暴怒中的许岁辞来了一招天女散花,塑料袋里的狝猴桃仿佛长毛的炮弹,纷纷飞向二人。

“岁岁你冷静一点。”萧倦完全不能靠近攻击源。

许岁辞才不可能再听任何解释,他已经听得清清楚楚明明白白,萧倦对他的态度十分明确。

他只是看上他的身子,才对他亲亲抱抱摸摸。

可疯狗攻也不是好惹的。

手一指,“你俩谁都不许离开,给老子站稳了!”扭头就跑,谁都追不上他的速度。

安贺连揉抚发痛的脑壳,查看一眼手机信息,“许大公子已经进入圣罗兰精英学院。”

必须做两手准备,即使许岁辞没有成功被挑拨离间,也得叫许乘风对他充满感激。

手中的手机被一脚踢飞,脑壳的疼痛尚未缓解,手指又不幸遇难。

萧倦急红眼双手扯起他的西装领,虽然面部由口罩遮掩,却能感受到千刀万剐的紧迫感。

“究竟为什么要陷害我!”一想到岁岁的悲痛伤心绝望,萧倦简直千百倍得加诸在自己身上。
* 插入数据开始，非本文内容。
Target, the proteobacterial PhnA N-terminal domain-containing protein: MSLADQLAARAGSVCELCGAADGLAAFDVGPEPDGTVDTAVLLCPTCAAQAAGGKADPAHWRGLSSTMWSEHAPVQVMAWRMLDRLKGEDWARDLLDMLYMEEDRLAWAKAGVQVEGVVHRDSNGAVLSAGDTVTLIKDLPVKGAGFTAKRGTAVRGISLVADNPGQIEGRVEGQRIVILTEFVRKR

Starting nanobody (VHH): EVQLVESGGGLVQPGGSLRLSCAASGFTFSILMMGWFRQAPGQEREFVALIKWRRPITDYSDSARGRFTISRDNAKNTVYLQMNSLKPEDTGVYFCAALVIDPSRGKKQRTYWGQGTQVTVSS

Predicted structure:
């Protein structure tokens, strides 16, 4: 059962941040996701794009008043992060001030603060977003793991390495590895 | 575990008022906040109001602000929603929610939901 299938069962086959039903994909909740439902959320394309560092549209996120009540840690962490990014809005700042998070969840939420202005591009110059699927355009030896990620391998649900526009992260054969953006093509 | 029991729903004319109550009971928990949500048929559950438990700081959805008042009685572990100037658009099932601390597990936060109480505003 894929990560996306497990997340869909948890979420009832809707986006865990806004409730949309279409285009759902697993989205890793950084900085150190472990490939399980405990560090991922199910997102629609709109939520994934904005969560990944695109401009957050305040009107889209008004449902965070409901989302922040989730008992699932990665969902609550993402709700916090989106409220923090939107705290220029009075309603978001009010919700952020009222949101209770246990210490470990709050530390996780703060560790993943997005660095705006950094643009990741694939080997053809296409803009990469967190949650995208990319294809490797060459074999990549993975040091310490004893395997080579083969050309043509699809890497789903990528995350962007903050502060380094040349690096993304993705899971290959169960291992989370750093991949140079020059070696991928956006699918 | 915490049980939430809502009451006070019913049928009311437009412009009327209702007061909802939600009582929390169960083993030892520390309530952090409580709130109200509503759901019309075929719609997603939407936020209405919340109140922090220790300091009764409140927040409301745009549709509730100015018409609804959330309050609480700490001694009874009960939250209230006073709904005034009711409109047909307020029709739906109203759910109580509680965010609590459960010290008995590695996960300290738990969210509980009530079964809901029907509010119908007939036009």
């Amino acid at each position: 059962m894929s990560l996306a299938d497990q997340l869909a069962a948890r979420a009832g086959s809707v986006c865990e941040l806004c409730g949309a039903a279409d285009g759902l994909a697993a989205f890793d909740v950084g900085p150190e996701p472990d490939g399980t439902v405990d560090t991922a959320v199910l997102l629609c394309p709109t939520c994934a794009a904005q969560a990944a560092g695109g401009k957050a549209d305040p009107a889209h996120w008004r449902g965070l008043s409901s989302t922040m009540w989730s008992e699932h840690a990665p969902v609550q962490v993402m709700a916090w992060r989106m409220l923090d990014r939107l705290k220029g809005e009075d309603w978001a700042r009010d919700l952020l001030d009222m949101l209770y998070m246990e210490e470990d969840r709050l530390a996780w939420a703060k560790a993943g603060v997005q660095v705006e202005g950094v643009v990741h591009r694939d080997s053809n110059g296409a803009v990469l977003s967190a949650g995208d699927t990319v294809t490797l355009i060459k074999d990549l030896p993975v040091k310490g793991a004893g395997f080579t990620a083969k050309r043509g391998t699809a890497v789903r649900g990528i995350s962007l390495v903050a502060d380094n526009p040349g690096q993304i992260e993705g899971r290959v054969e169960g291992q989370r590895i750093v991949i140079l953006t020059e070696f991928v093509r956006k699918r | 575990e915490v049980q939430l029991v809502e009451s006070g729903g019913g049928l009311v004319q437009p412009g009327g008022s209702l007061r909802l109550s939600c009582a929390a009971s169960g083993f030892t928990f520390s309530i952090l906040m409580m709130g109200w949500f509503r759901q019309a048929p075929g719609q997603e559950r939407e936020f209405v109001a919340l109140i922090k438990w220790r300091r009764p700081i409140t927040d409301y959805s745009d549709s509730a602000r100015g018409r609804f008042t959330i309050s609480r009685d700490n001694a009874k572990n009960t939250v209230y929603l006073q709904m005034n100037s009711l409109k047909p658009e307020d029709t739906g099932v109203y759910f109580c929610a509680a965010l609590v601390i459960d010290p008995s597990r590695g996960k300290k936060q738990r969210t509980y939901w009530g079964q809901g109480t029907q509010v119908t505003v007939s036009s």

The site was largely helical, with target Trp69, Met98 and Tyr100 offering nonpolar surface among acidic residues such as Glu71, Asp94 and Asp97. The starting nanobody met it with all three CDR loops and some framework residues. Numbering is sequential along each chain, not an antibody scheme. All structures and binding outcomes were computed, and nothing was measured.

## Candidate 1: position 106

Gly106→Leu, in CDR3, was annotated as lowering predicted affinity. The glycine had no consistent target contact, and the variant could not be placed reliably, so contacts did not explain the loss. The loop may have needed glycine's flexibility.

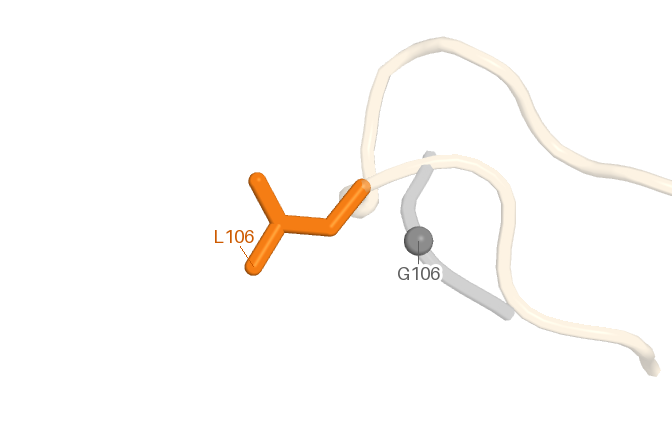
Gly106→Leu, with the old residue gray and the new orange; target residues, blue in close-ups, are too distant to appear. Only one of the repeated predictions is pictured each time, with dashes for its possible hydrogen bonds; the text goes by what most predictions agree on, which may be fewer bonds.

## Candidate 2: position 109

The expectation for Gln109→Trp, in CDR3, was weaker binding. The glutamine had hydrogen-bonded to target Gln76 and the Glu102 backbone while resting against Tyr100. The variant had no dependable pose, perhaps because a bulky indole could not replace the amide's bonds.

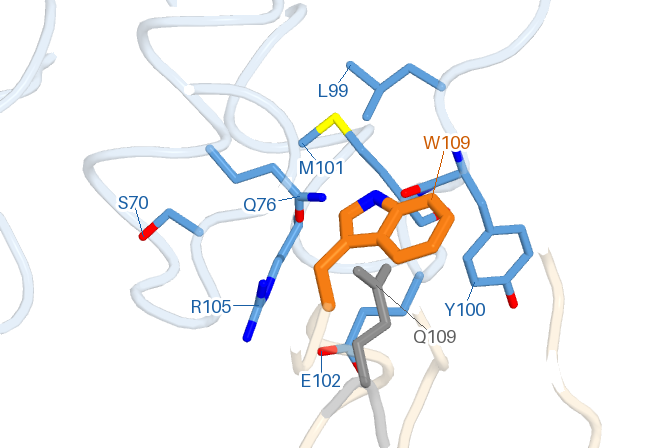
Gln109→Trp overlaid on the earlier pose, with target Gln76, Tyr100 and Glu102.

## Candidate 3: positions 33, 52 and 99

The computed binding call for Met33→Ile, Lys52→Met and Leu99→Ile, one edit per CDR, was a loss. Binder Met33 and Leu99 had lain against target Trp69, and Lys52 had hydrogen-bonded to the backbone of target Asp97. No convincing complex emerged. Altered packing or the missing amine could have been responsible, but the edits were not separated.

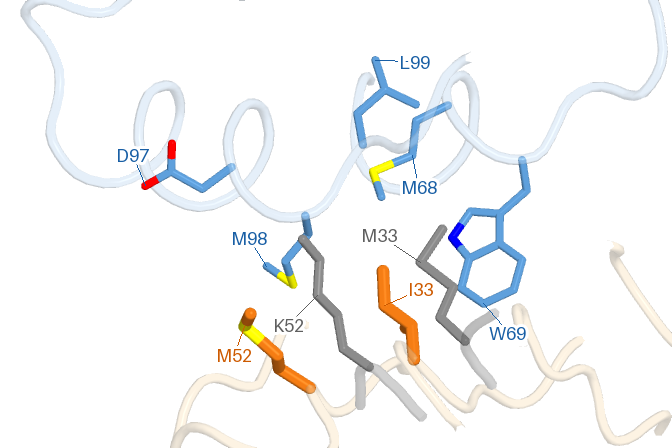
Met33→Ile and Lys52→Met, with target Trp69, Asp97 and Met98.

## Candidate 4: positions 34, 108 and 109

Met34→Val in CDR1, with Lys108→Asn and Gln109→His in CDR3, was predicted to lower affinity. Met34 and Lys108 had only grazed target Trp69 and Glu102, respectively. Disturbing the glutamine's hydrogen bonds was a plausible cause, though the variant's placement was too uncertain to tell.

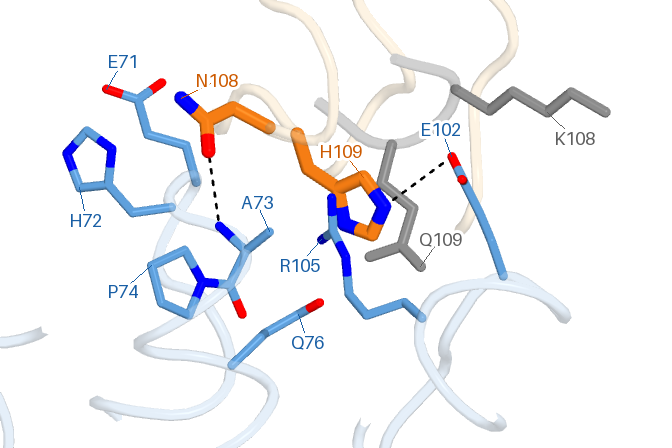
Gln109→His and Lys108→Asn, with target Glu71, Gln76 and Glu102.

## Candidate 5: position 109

“别激动,我可是你们的老师,殴打老师是犯校规的行为。”安贺连暗中试了试萧倦的力道。

这小子怪力神胎,搬也搬不开手指的缝隙。

短促地发起了脾气,“许岁辞......咳咳,他一会儿就回来了......咳咳,你自己说得话,自己解释去!”

许岁辞确实没有走的意思,跑到学院卖水果的商铺,冲进去朝老板喊,“给我来两个金枕榴莲,要一下子能锤破头的那种,再来二百块钱的椰子。”
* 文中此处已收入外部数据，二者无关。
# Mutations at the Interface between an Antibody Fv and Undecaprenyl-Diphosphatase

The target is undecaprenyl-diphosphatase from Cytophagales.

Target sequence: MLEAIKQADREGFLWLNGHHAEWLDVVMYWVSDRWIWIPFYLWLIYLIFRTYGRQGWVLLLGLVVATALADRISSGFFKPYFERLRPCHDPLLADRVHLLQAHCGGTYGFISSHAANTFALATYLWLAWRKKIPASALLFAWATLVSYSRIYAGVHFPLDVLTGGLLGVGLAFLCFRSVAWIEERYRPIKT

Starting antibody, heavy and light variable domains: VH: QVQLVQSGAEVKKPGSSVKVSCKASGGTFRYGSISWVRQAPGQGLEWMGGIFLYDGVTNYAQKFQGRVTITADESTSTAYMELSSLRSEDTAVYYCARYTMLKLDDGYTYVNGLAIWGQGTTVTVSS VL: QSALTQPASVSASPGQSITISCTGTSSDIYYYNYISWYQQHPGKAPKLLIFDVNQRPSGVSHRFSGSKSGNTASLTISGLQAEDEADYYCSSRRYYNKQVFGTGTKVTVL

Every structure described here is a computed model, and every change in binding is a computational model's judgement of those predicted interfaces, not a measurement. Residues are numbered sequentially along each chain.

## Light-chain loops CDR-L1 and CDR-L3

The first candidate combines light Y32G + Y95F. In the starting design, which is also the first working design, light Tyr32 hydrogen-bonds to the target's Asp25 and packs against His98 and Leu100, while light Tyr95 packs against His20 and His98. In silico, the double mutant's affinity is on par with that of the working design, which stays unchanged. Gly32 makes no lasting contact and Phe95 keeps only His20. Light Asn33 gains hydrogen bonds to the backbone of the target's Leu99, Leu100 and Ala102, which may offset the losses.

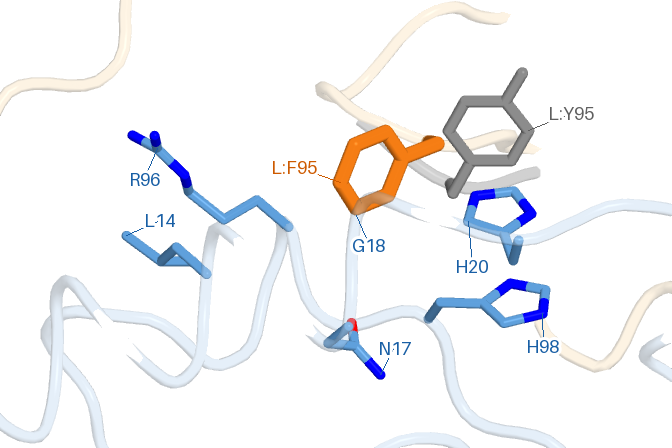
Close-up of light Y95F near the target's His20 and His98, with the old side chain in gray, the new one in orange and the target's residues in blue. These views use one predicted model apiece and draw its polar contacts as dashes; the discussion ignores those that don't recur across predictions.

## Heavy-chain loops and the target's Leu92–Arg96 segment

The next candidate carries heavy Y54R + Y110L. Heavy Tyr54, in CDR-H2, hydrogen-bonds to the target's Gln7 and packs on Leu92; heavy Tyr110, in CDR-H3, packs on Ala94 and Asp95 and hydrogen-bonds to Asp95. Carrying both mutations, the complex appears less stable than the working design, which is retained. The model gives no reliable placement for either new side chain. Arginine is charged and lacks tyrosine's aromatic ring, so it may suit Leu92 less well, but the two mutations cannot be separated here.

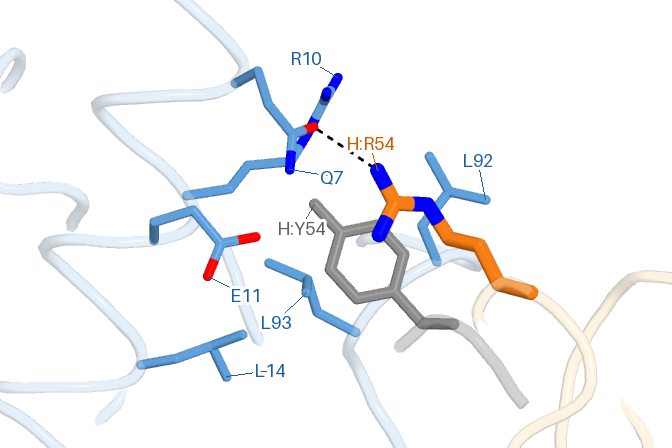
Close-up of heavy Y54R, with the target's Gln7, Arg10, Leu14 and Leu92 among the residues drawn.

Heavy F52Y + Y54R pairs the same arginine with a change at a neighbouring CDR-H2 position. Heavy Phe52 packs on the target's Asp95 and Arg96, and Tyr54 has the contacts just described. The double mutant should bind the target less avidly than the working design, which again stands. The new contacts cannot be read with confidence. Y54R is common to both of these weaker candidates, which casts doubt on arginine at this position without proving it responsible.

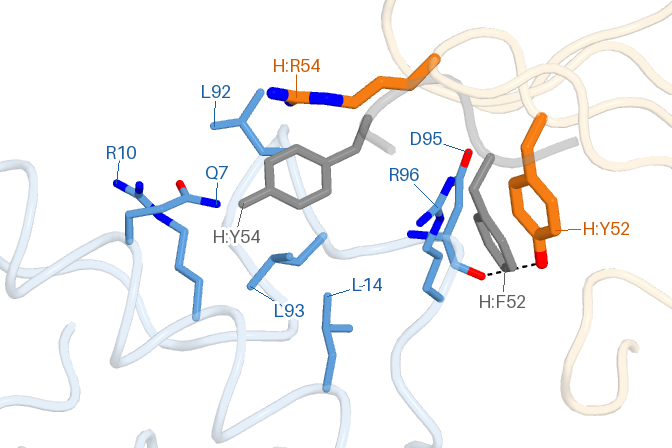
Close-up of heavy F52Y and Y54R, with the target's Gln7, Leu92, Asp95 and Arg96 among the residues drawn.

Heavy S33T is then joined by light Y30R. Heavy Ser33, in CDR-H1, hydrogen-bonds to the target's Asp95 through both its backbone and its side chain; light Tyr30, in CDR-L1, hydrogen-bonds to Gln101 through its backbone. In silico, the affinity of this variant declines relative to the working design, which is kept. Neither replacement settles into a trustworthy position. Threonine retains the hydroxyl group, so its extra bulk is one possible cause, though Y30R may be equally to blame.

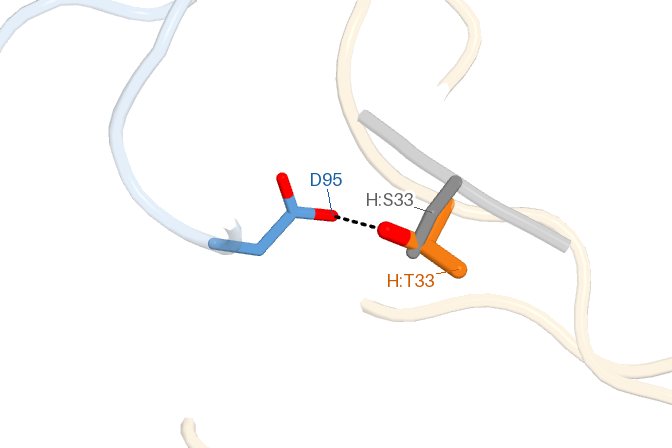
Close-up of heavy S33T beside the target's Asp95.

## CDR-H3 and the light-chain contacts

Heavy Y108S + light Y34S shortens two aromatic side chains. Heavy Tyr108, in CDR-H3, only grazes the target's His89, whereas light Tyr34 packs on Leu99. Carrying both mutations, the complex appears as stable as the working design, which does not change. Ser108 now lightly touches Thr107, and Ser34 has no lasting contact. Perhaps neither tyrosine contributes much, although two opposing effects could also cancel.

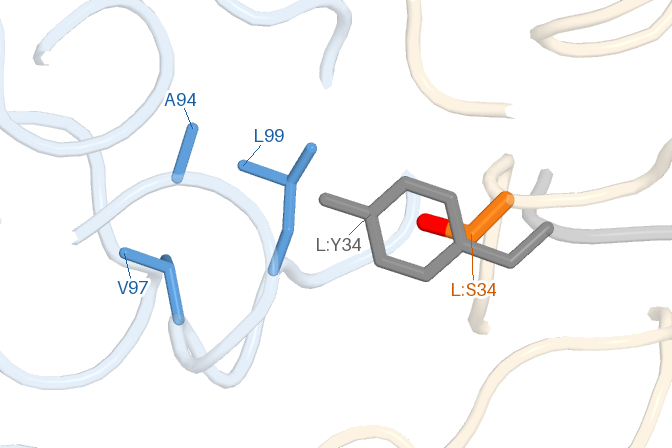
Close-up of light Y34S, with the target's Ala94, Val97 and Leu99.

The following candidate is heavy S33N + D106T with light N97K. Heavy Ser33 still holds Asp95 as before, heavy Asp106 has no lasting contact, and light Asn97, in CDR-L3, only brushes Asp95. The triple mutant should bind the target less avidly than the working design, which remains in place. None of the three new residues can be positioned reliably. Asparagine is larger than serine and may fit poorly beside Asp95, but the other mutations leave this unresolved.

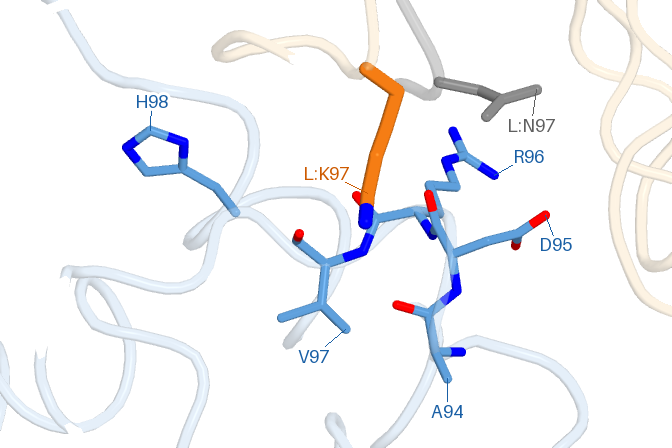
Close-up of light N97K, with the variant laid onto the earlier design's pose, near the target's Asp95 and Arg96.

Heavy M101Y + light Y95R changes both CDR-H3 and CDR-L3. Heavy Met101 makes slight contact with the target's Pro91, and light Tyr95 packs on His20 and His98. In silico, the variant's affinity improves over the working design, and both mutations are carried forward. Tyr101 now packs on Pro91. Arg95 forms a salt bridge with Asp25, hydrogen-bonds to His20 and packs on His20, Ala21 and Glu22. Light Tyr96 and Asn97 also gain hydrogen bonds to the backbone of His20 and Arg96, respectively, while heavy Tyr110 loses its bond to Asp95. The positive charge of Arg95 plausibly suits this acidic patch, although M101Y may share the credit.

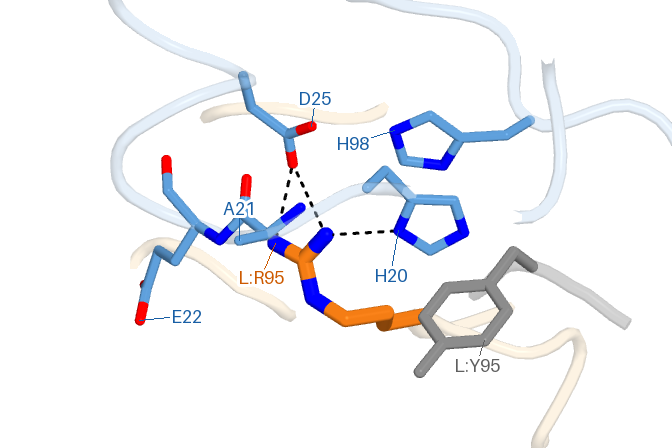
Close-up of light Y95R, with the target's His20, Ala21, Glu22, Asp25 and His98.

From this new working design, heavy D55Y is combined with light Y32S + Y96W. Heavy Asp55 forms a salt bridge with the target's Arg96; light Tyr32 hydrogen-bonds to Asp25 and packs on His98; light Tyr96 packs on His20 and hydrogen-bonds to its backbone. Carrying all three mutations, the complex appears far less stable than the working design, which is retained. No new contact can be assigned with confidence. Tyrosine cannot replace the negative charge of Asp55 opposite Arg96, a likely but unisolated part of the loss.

老板瞧他眼睛通红如血,即将暴哭出来地隐忍着什么委屈,竟可怜巴巴的,赶紧给人备上货。

许岁辞手提水果往门口走,门外竟飘起了牛毛细雨,人难过的时候最见不得的下雨,明明能忍住的瞬间泪水便滴淌下来。

我为什么会难过?

两手抓的袋子又沉且重,扯得胳膊亦开始酸胀如麻。

我也不喜欢他。

许岁辞缓缓挪着步伐,起初还雄心壮志得要给两个渣男一人塞一颗大榴莲,俨然缓慢起来踟蹰不前。

萧倦也从来没有说过喜欢我。

许岁辞站在原地,雨天的凉风吹得人无依无靠,瑟瑟发抖。